WHAT THIS TASK INVOLVES: Whenever a line below holds the word "residues", copy that line.
•••••
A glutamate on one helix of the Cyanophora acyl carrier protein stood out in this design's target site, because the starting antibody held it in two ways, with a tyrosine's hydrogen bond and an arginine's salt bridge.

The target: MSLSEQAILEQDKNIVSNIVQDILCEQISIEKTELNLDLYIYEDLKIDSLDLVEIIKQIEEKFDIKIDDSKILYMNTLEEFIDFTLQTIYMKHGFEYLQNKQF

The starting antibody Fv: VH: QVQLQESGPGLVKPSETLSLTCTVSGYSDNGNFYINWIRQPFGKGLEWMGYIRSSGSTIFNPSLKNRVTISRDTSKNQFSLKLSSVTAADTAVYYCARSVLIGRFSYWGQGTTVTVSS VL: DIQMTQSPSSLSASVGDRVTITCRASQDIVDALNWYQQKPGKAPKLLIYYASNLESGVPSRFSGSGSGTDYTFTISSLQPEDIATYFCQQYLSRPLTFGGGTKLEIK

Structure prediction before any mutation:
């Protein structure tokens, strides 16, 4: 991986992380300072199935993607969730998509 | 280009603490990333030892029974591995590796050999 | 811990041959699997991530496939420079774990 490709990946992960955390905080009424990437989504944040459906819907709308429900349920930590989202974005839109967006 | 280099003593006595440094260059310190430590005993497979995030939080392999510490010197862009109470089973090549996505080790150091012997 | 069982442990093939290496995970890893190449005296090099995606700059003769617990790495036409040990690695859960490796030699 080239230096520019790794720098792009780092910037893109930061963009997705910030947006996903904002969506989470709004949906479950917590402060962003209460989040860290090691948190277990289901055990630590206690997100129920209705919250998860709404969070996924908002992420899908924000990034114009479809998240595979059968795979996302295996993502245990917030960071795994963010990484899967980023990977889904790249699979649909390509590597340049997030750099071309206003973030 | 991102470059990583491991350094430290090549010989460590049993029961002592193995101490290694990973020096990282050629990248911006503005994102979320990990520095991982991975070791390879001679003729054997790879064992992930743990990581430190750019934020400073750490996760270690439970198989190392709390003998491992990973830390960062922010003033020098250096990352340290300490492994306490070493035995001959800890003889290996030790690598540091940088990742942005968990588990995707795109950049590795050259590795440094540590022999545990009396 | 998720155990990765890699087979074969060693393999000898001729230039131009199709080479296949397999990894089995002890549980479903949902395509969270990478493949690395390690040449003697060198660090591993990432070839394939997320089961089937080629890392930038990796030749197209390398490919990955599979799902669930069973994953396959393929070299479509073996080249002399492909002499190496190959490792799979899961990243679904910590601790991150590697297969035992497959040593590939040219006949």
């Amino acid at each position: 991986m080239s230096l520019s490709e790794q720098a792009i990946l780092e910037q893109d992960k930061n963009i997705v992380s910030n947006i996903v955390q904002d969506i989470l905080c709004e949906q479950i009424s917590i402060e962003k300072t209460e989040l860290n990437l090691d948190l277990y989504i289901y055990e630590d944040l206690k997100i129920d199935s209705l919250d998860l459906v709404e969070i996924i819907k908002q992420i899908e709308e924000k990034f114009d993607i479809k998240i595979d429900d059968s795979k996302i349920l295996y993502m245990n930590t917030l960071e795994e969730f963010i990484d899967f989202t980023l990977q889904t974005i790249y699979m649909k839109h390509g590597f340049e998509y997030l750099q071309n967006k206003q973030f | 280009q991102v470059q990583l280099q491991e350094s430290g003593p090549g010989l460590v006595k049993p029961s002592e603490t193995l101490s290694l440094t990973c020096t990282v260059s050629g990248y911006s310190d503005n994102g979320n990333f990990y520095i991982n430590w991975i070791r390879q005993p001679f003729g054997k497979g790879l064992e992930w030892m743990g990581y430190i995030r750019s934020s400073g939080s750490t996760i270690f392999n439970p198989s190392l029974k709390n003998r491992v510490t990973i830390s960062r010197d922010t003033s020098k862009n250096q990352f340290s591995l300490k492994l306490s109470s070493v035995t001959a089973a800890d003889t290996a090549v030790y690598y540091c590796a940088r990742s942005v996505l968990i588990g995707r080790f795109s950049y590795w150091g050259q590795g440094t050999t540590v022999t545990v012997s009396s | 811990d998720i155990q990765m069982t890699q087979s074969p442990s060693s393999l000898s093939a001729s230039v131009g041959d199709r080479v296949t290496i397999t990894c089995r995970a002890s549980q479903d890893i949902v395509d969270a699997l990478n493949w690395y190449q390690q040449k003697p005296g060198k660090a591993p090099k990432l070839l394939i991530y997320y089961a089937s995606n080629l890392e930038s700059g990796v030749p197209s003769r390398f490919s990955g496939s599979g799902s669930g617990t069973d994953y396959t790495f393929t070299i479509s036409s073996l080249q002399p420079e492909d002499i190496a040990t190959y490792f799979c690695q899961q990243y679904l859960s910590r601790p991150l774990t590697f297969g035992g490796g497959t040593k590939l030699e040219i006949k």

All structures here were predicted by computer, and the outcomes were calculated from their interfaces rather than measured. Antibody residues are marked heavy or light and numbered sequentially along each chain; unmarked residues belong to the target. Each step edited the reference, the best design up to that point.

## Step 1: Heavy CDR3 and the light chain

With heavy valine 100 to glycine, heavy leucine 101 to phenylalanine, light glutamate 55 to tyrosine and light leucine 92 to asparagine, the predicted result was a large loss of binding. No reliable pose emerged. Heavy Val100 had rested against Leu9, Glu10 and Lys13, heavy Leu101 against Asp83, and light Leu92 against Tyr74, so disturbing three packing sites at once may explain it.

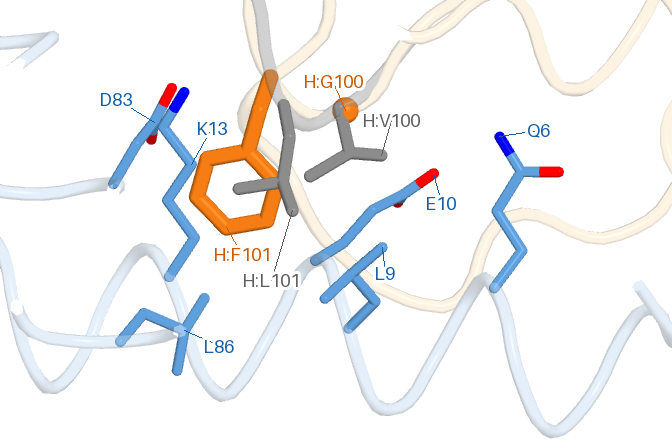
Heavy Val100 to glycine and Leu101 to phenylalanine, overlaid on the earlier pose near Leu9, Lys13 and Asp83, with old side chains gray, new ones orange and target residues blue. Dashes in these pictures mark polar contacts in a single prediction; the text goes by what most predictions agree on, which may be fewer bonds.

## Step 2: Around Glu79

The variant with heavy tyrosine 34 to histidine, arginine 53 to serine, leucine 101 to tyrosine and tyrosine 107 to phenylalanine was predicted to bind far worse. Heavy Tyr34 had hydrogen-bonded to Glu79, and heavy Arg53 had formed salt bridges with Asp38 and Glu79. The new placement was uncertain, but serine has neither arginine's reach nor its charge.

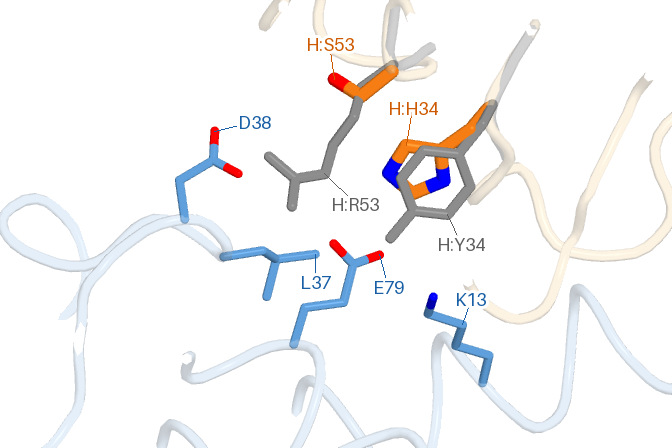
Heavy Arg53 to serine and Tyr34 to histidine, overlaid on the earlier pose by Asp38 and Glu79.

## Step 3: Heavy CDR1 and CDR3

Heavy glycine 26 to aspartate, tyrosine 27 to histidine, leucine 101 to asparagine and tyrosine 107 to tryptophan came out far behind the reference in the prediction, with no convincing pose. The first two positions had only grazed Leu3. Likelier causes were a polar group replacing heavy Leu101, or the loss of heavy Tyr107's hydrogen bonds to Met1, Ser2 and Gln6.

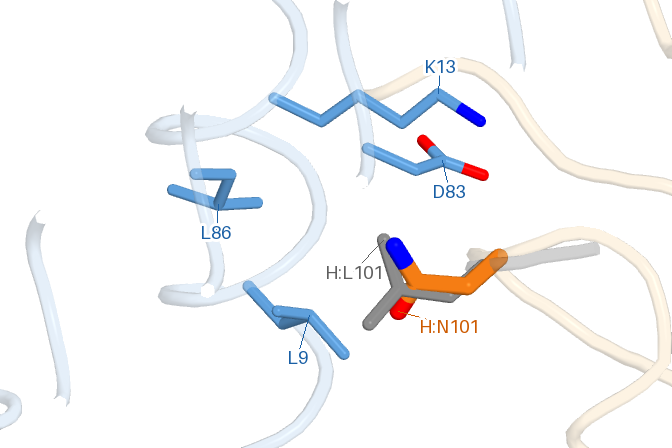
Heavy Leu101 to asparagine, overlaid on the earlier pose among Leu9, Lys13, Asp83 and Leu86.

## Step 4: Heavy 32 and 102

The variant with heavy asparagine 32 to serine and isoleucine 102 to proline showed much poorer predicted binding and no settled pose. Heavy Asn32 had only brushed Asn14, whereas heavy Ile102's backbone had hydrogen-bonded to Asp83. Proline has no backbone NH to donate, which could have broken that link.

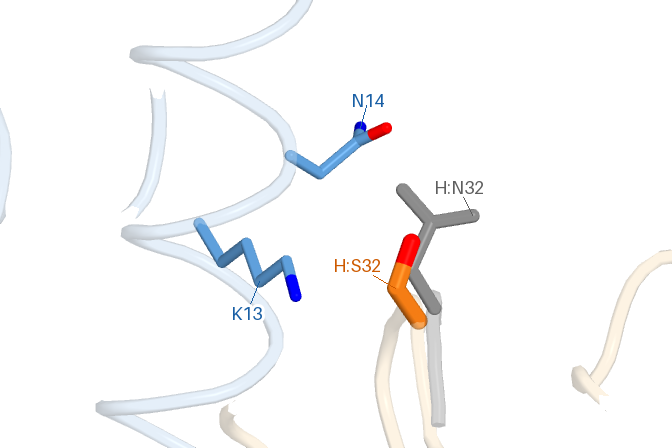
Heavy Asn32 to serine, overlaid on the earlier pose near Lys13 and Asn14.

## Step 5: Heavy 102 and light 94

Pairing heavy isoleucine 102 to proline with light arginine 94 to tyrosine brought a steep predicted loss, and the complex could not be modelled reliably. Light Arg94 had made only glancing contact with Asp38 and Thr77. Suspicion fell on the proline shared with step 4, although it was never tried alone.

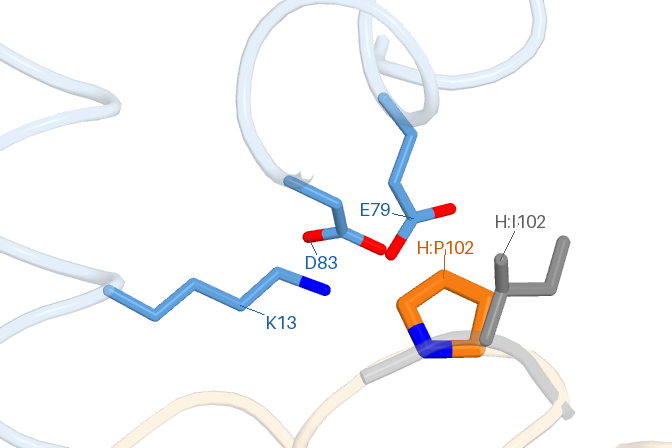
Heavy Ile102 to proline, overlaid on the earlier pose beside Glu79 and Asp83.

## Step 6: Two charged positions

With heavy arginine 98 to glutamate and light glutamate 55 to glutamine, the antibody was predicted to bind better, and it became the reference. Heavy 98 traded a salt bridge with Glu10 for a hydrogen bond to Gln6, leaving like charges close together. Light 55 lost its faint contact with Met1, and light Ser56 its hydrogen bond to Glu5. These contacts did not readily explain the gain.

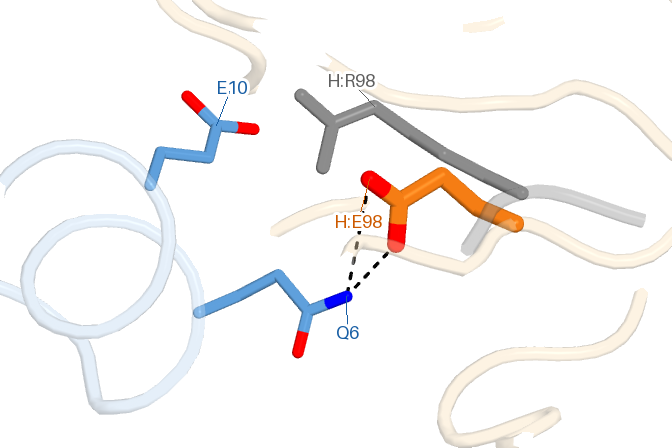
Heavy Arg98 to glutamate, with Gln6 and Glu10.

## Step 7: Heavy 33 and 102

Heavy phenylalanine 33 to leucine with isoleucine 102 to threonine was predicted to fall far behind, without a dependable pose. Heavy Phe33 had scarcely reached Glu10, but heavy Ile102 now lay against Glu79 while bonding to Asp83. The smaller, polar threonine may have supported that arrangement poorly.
•••••
YOUR SOLUTION:
All structures here were predicted by computer, and the outcomes were calculated from their interfaces rather than measured. Antibody residues are marked heavy or light and numbered sequentially along each chain; unmarked residues belong to the target. Each step edited the reference, the best design up to that point.
Heavy Val100 to glycine and Leu101 to phenylalanine, overlaid on the earlier pose near Leu9, Lys13 and Asp83, with old side chains gray, new ones orange and target residues blue. Dashes in these pictures mark polar contacts in a single prediction; the text goes by what most predictions agree on, which may be fewer bonds.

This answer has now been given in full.